**Task:**
The word "against" marks the lines to report; pull each of them from the listing.

**Listed records:**
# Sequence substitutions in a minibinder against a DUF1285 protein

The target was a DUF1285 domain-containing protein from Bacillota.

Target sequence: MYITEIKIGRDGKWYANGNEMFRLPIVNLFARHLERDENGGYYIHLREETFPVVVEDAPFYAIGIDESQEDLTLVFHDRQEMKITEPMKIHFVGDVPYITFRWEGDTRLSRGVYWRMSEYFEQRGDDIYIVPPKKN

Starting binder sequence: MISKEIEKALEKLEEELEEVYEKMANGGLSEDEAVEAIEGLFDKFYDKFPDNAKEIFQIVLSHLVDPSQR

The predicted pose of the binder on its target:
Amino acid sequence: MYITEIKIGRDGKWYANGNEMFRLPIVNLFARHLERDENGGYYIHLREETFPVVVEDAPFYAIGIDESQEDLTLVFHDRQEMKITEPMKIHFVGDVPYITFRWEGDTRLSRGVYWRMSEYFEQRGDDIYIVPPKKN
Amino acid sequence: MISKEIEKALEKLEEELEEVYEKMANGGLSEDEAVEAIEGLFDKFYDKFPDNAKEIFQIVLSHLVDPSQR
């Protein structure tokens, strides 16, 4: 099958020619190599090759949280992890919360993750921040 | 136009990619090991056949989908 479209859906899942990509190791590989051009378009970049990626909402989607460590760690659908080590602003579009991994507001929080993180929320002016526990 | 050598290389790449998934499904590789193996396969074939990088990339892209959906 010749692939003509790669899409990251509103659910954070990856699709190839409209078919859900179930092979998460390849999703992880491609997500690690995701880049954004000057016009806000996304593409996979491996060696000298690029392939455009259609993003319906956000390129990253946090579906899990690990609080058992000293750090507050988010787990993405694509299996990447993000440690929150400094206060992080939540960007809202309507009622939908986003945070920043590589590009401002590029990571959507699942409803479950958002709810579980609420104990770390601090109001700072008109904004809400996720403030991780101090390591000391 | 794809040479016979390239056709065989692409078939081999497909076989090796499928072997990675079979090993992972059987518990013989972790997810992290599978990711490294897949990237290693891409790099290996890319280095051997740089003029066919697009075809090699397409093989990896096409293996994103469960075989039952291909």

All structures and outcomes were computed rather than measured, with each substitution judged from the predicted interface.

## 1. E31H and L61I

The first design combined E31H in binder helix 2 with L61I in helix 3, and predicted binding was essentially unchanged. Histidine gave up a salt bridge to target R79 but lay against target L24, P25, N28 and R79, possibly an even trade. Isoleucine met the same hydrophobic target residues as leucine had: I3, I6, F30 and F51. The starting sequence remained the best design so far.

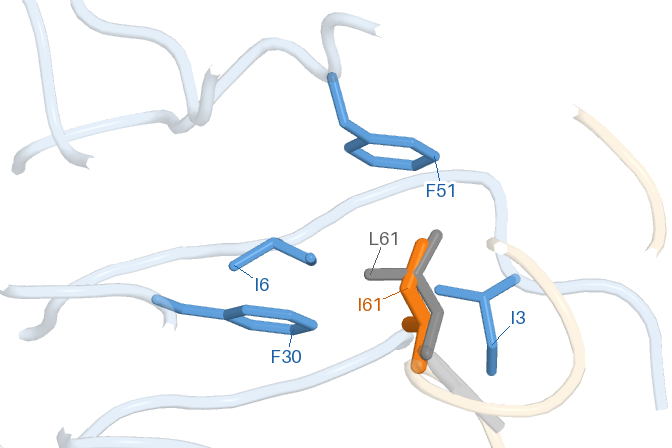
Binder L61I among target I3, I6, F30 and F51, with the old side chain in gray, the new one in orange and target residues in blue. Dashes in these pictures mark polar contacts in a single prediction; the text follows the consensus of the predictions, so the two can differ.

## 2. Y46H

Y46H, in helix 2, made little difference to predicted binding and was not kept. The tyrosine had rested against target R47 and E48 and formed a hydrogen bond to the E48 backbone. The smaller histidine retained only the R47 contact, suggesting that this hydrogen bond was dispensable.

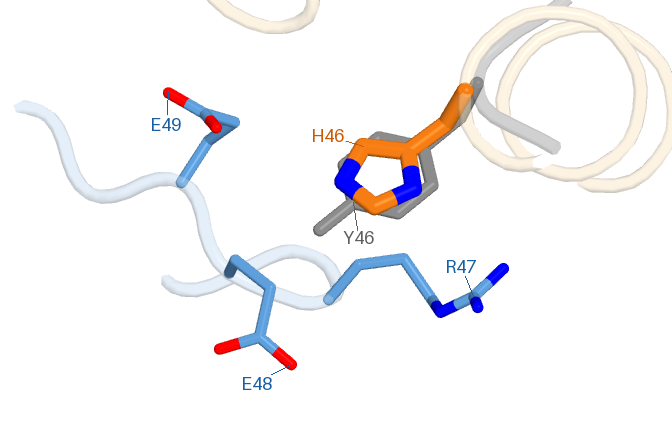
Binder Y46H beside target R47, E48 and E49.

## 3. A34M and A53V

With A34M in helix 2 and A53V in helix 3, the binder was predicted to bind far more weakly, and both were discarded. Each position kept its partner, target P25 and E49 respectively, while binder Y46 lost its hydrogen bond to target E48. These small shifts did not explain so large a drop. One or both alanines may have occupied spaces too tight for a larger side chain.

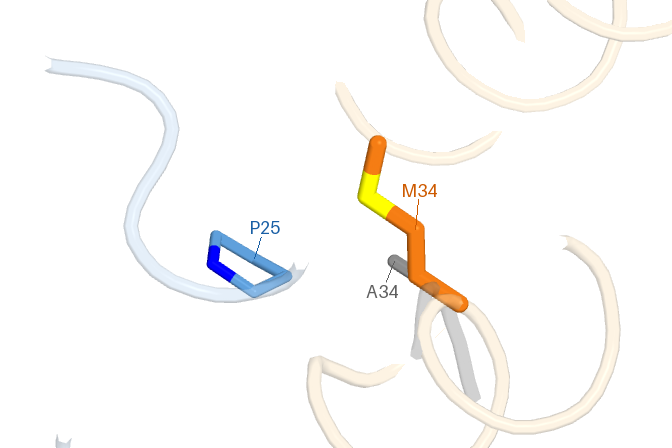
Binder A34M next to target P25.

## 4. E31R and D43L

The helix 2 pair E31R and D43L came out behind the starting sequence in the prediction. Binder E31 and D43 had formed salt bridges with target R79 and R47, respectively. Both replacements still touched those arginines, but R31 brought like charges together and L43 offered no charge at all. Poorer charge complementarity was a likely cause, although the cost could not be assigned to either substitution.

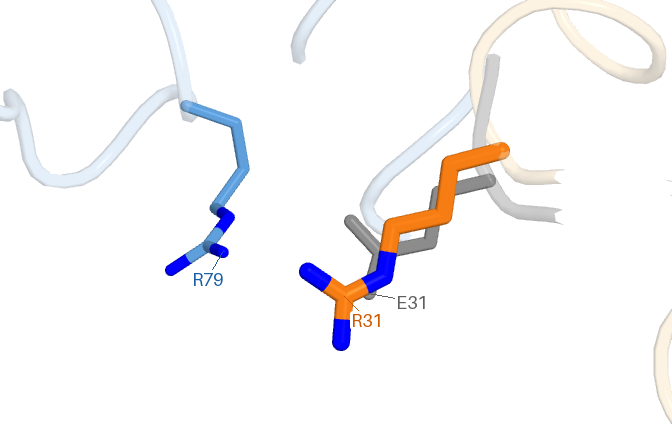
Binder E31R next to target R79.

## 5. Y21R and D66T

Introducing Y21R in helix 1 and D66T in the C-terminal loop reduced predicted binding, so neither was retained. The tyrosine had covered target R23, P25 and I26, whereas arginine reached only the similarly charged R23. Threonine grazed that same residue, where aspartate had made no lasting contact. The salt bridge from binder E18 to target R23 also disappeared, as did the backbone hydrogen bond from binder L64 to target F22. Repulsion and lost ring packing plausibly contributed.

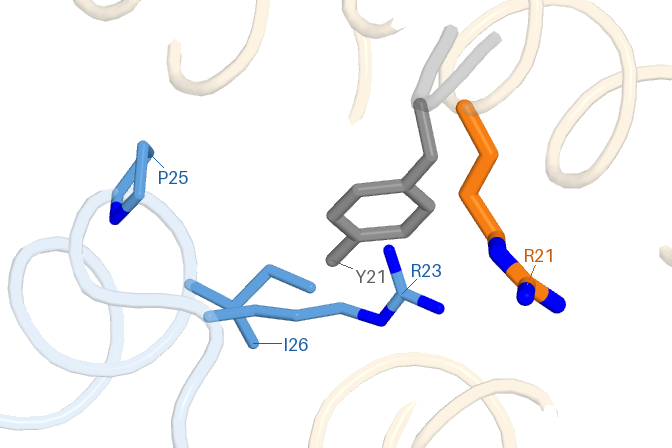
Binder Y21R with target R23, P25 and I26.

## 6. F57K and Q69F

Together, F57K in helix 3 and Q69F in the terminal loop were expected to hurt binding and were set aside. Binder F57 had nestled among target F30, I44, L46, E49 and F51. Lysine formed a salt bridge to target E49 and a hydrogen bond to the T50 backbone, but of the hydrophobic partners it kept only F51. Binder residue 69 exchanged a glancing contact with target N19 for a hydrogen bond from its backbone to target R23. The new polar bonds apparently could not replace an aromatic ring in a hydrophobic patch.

**Your response:**
# Sequence substitutions in a minibinder against a DUF1285 protein
The first design combined E31H in binder helix 2 with L61I in helix 3, and predicted binding was essentially unchanged. Histidine gave up a salt bridge to target R79 but lay against target L24, P25, N28 and R79, possibly an even trade. Isoleucine met the same hydrophobic target residues as leucine had: I3, I6, F30 and F51. The starting sequence remained the best design so far.
Y46H, in helix 2, made little difference to predicted binding and was not kept. The tyrosine had rested against target R47 and E48 and formed a hydrogen bond to the E48 backbone. The smaller histidine retained only the R47 contact, suggesting that this hydrogen bond was dispensable.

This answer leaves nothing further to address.